We follow Riley as she struggles with addiction and fights through her grief while she tries to outwit a greedy sadist’s (Goran Visnjic) plot to regain the Lament Configuration, a puzzle box that summons the hellspawn (Cenobites) and ultimately their god, Leviathan, Lord of the Labyrinth, for a boon.
The plots of the “Hellraiser” movies have stayed the same throughout the franchise — a greedy person gets hold of the Lament Configuration, they cause trouble for everyone who happens to be near them and the protagonists have to outwit the Cenobites. This film differs in that the people fighting the Cenobites could be considered good. You want to root for them, and it feels good when they triumph, but it also hurts more when they get torn apart.
I began the movie with hope that the main character would get torn apart because of A’zion’s fantastic portrayal of McKendry’s selfish characteristics. The side characters, though — as well as Jamie Clayton’s portrayal of the Hell Priest/Pinhead — kept me engaged.
Speaking of Pinhead, the Cenobites in this rendition are entirely different, in both good and bad ways. They feel ethereal despite being quite literally of hell.

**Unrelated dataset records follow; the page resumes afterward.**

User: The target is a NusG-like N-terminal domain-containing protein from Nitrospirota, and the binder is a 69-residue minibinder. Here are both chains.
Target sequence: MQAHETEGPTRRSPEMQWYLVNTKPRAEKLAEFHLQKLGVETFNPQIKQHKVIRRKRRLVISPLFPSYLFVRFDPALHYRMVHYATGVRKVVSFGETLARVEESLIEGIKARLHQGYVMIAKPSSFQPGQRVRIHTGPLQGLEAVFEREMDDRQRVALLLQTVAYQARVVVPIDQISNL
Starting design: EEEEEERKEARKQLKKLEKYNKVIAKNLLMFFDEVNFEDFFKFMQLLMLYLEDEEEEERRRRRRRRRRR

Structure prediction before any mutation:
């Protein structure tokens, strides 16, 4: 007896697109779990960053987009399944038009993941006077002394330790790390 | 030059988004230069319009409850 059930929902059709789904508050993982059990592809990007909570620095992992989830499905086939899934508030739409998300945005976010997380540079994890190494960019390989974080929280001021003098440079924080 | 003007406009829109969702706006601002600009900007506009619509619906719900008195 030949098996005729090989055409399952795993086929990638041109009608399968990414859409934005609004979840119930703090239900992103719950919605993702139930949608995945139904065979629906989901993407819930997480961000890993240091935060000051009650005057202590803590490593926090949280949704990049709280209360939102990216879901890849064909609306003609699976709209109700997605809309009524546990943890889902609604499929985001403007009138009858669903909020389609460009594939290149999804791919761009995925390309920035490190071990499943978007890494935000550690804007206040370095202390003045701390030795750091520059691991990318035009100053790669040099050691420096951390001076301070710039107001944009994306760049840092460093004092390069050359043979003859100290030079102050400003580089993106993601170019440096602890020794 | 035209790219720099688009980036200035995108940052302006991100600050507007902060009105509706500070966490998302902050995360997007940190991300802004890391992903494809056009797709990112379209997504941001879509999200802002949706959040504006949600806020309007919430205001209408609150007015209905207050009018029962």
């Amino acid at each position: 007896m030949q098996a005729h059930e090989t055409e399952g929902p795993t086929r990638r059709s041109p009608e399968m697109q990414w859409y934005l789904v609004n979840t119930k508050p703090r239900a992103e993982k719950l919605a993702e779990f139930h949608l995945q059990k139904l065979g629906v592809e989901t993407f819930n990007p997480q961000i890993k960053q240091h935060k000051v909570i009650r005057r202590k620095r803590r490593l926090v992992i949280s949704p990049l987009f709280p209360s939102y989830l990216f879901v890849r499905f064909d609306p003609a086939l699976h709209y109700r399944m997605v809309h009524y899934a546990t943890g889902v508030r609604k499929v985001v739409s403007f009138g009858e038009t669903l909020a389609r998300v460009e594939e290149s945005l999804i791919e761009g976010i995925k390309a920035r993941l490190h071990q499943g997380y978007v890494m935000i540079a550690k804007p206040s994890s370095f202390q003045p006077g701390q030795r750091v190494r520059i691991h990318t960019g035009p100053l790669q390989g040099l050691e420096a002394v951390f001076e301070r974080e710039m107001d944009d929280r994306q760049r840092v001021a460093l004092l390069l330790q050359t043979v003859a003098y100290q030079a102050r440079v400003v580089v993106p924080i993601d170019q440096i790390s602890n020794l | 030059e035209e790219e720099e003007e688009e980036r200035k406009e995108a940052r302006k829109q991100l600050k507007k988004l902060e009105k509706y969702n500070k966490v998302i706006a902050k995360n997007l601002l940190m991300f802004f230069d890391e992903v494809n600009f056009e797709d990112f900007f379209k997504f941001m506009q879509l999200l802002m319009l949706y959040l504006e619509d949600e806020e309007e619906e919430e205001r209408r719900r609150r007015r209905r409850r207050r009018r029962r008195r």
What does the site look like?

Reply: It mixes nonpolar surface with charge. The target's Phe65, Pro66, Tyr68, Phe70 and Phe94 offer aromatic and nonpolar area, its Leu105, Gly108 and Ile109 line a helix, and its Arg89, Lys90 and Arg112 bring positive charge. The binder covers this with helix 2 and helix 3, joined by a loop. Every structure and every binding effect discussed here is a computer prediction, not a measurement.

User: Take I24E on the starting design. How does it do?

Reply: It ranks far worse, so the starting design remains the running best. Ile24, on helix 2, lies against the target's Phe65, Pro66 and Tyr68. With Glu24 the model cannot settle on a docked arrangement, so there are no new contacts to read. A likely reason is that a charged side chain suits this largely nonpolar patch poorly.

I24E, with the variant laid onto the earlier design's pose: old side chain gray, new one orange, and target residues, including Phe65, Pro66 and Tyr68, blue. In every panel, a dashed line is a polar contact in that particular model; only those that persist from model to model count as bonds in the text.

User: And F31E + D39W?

Part of this is their loss of the black leather costumes from the original franchise. In an interview with “Bloody Disgusting,” director David Bruckner discussed that the 1980s’ depiction of BDSM would no longer feel as shocking as it once did. The Cenobites’ destroyed skin is instead meant to resemble intricate leatherwear.
This new costuming helps to distinguish the Cenobites from the dark atmospheres that dominate most of the movie. On the other side, the human characters are dressed in clothes that convey warmth and a sense of humanity. For me, these new costumes make the Cenobites seem weaker, more human — I could not be scared of them after realizing they were essentially wearing no clothes.

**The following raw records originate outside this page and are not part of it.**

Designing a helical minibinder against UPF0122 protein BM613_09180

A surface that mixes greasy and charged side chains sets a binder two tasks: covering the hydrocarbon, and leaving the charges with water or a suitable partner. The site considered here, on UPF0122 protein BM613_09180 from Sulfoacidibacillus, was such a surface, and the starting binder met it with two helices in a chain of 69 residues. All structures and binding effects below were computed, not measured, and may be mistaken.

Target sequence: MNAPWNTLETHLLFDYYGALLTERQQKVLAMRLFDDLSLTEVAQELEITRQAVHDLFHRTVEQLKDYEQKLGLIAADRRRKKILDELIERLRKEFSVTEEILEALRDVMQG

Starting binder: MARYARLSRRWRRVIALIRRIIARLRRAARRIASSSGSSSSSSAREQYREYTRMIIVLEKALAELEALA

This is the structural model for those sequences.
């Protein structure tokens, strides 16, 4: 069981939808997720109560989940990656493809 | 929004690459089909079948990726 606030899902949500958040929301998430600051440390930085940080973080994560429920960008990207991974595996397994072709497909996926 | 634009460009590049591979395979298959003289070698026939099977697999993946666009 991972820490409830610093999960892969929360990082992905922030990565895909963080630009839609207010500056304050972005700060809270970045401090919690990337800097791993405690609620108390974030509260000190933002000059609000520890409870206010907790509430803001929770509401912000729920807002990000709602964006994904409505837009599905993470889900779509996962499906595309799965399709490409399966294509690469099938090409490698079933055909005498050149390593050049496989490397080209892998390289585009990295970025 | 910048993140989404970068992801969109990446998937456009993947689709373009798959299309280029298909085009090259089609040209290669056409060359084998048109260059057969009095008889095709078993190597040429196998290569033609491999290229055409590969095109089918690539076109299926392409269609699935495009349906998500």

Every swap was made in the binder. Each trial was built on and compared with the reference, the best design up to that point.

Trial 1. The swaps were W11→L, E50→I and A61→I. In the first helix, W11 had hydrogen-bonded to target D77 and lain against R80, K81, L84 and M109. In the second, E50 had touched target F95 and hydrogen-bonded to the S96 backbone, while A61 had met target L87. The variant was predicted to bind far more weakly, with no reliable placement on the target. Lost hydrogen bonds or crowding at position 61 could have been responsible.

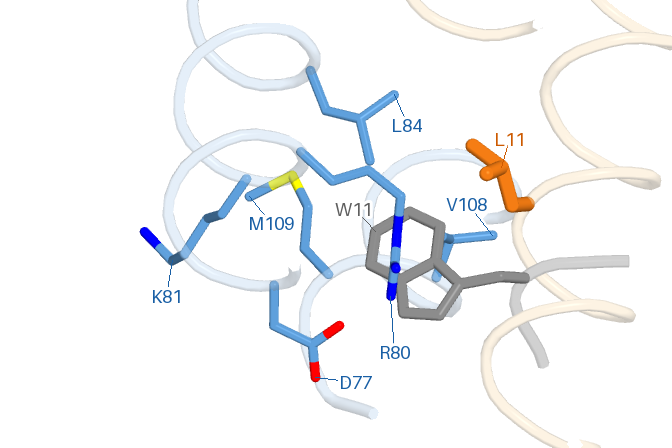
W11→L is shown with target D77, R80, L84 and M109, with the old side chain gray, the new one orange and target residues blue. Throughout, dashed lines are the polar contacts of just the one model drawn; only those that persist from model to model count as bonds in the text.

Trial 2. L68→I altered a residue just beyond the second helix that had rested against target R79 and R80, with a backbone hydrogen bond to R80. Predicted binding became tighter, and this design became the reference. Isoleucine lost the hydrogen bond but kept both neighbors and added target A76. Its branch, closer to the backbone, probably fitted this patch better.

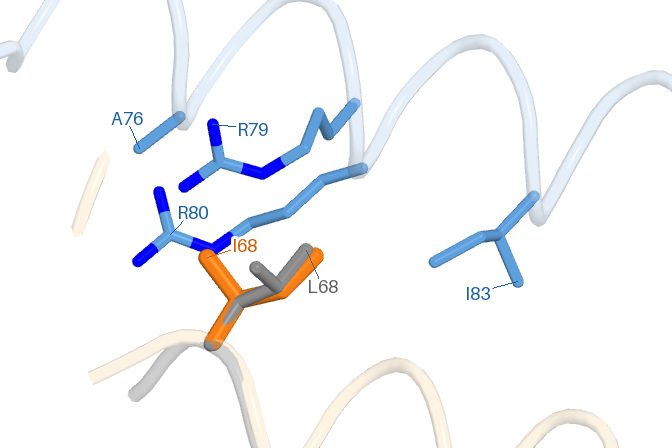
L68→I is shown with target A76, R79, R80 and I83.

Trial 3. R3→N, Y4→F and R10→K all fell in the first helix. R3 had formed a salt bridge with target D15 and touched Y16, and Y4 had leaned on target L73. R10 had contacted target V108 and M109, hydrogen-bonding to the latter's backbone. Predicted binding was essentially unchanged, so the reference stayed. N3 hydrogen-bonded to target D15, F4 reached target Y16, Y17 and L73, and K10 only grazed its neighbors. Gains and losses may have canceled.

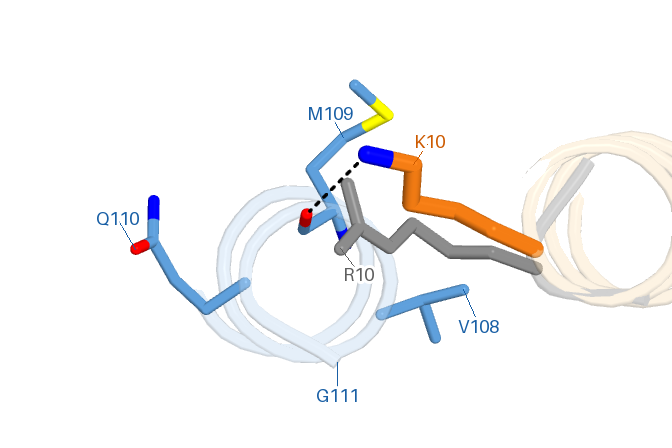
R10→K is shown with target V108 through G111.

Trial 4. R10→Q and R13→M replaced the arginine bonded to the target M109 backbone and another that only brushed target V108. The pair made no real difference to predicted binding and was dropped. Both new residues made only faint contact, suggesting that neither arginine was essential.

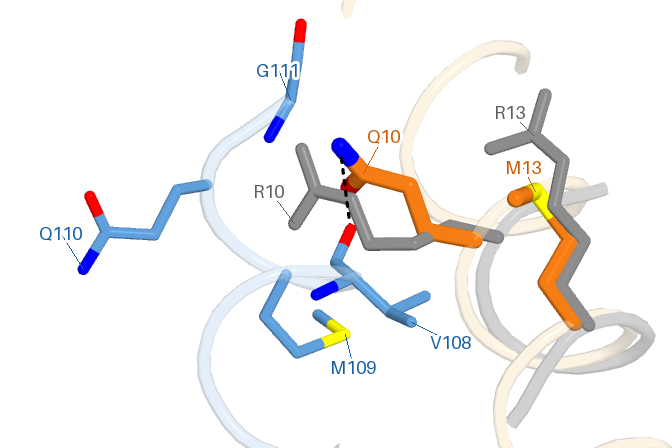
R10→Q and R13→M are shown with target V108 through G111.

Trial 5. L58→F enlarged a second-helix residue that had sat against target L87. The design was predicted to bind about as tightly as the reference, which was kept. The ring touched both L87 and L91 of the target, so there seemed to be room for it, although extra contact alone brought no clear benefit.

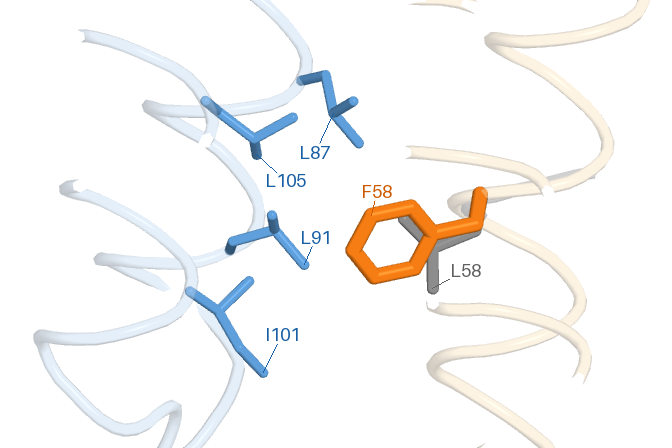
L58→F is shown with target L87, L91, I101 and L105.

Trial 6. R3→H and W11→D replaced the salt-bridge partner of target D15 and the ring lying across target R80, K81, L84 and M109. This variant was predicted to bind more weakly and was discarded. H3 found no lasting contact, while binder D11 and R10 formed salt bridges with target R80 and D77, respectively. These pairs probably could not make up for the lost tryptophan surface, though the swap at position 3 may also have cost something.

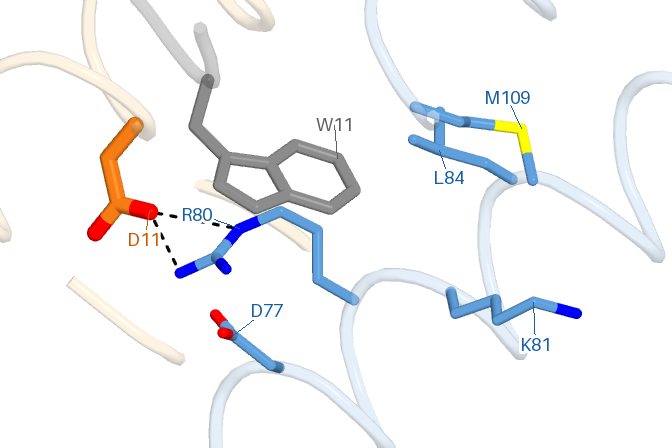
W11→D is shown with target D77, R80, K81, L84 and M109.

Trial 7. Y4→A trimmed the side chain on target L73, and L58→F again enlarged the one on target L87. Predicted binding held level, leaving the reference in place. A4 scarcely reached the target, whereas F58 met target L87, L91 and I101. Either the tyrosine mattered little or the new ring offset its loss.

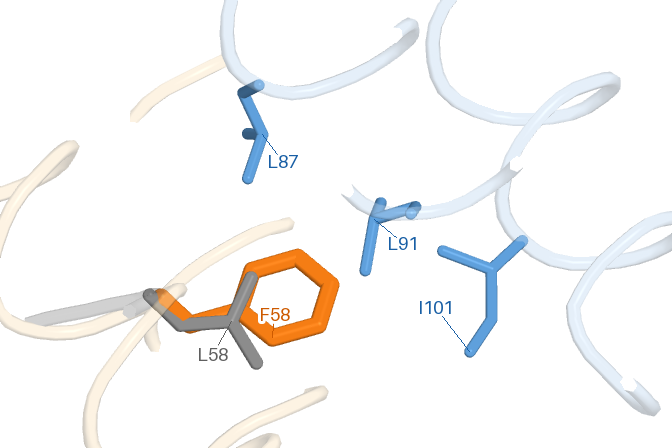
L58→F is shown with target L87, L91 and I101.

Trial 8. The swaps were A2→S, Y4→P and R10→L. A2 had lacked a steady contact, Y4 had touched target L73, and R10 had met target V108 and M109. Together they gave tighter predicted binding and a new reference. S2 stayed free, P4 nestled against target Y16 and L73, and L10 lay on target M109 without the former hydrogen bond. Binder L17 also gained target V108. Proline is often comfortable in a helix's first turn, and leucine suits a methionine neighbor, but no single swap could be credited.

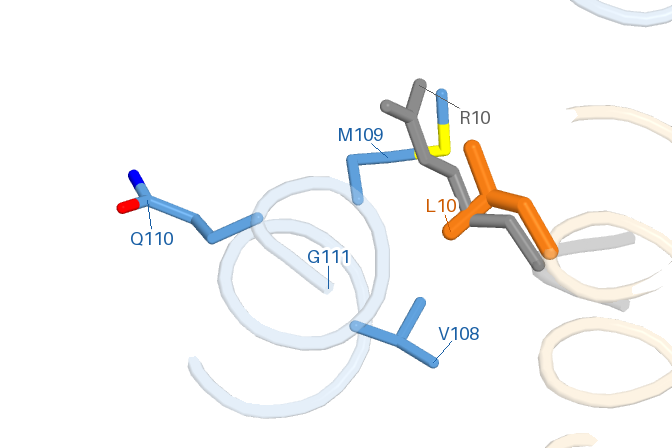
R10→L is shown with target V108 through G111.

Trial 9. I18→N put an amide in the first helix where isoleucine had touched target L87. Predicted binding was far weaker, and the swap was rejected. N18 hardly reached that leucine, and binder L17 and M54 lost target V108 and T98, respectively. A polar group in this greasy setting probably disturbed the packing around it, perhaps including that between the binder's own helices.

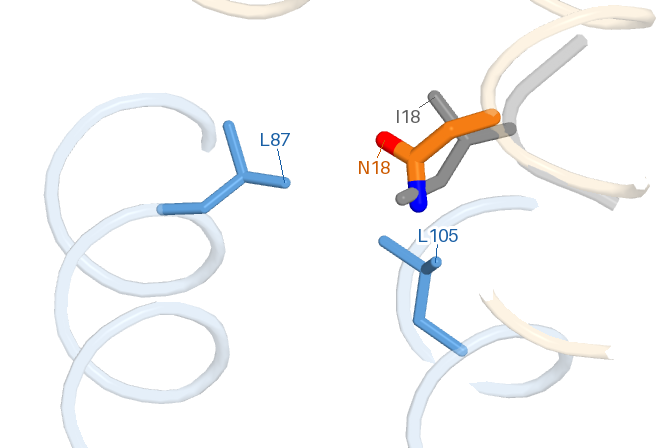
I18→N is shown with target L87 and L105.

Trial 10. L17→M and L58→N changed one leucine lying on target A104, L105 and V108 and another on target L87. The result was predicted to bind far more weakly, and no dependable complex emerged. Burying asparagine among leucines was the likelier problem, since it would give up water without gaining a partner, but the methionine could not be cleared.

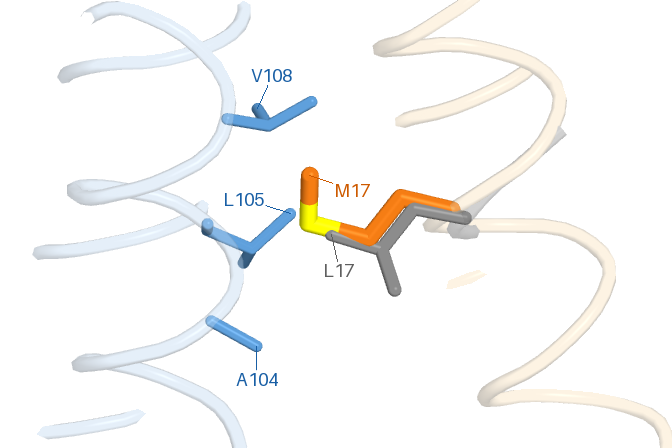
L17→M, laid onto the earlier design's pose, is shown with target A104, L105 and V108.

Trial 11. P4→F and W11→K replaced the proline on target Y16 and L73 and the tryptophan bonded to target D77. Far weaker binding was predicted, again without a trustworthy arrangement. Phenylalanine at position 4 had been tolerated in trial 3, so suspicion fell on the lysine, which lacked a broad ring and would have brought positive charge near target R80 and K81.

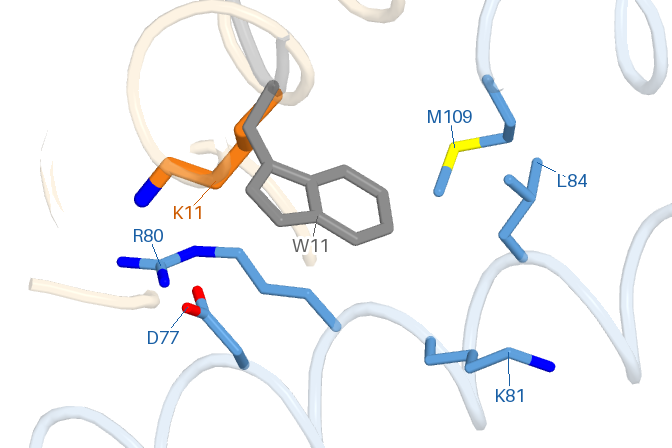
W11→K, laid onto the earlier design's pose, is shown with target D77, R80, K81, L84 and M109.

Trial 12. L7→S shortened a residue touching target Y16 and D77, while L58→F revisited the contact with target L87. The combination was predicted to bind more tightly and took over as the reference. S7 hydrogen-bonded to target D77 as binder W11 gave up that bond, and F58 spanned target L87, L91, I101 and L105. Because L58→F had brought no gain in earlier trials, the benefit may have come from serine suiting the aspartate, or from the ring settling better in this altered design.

Hellraiser is an ugly movie in the sense of its graphic nature. After all, forces of Hell testing the limits of the human experience in violent ways isn’t for everyone. There’s a beauty, however, in the uncaring curiosity of the Cenobites.
Although this version of “Hellraiser” does well in creating its own vision, there are enough nods back to the original to keep fans like me satisfied.
I went into this movie feeling like no one could ever compare to Doug Bradley’s 1987 version of Pinhead. I’m not ashamed to admit I was wrong. Jamie Clayton creates a Pinhead closer to the depiction found in Barker’s novels, one that is androgynous and does not have to exude any sort of active force to get what they want.
From the moment Pinhead appeared on screen, I waited for some iconic Bradley lines from Clayton. When they came, they did not disappoint. Clayton managed to deliver the lines with an entirely different impact, more eerily playful than Bradley. It’s respectable, when you consider how often those particular lines (like “we have such sights to show you”) are referenced in popular culture.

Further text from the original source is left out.